### [Aim of the task]
Look below for the line containing "D to Y at position 104 and"; from there, print each line exactly up to and including the line containing "## Mutant 5", and stop.

(Collected data entries)
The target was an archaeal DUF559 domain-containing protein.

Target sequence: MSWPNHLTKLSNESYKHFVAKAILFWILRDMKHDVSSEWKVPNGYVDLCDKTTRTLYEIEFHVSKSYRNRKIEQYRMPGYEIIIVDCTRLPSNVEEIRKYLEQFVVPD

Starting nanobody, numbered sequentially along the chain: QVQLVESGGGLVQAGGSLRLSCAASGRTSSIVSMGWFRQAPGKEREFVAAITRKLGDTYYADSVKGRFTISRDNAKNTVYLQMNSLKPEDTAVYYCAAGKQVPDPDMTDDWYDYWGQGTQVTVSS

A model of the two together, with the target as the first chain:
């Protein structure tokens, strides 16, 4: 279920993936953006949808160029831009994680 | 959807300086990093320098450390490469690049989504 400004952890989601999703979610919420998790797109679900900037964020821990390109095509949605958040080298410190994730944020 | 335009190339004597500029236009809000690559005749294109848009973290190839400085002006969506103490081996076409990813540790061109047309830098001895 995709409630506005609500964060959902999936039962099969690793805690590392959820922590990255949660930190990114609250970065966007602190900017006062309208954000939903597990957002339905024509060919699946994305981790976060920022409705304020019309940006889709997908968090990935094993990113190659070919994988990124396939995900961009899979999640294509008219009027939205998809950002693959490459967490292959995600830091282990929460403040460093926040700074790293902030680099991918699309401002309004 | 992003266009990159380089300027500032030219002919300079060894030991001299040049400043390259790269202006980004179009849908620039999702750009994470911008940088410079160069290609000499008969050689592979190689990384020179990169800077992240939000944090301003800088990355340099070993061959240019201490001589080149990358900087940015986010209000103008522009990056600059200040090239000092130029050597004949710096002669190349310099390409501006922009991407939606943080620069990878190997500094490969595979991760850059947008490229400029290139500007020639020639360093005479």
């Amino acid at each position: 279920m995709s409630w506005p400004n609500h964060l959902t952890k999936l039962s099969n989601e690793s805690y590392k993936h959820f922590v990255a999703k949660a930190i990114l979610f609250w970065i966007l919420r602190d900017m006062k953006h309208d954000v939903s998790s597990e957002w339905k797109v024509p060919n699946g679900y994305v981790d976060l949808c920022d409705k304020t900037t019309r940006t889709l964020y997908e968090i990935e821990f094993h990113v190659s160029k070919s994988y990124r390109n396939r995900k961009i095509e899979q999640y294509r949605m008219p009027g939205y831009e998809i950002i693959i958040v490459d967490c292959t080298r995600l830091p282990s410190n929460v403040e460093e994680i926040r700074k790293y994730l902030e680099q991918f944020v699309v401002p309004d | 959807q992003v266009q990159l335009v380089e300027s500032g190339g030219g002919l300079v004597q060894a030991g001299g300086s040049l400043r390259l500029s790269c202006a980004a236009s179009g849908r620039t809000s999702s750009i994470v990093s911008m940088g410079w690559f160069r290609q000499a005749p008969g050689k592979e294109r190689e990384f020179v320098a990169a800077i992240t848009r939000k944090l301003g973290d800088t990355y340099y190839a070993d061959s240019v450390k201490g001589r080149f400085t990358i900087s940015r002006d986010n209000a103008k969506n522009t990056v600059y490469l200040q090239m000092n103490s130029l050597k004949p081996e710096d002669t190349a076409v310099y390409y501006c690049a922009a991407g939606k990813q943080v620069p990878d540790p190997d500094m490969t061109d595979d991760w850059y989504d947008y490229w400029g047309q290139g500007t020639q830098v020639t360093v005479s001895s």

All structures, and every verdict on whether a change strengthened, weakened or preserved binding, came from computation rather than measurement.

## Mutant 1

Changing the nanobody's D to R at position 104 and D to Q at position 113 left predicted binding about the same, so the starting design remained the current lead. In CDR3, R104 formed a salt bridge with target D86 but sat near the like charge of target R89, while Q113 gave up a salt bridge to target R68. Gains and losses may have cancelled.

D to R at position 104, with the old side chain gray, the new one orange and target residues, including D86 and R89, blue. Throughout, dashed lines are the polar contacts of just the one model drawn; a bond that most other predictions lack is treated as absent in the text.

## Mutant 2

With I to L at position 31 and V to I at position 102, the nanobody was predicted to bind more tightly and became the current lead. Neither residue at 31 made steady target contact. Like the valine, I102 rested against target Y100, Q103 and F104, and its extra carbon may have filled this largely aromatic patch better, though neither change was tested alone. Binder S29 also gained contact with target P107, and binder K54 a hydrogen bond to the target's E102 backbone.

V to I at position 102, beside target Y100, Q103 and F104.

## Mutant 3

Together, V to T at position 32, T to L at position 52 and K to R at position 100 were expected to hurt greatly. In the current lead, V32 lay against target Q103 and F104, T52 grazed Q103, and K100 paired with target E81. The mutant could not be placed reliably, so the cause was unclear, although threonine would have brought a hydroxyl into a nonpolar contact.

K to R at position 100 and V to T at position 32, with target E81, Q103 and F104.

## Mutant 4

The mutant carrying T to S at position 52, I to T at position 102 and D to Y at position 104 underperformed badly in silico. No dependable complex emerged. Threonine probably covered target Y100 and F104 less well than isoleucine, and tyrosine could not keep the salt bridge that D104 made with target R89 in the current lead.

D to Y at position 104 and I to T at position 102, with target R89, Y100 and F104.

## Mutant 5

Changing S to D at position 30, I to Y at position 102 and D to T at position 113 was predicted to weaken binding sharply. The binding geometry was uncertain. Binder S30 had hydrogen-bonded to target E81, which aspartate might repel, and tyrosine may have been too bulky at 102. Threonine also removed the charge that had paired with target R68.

### [The answer]
D to Y at position 104 and I to T at position 102, with target R89, Y100 and F104.

## Mutant 5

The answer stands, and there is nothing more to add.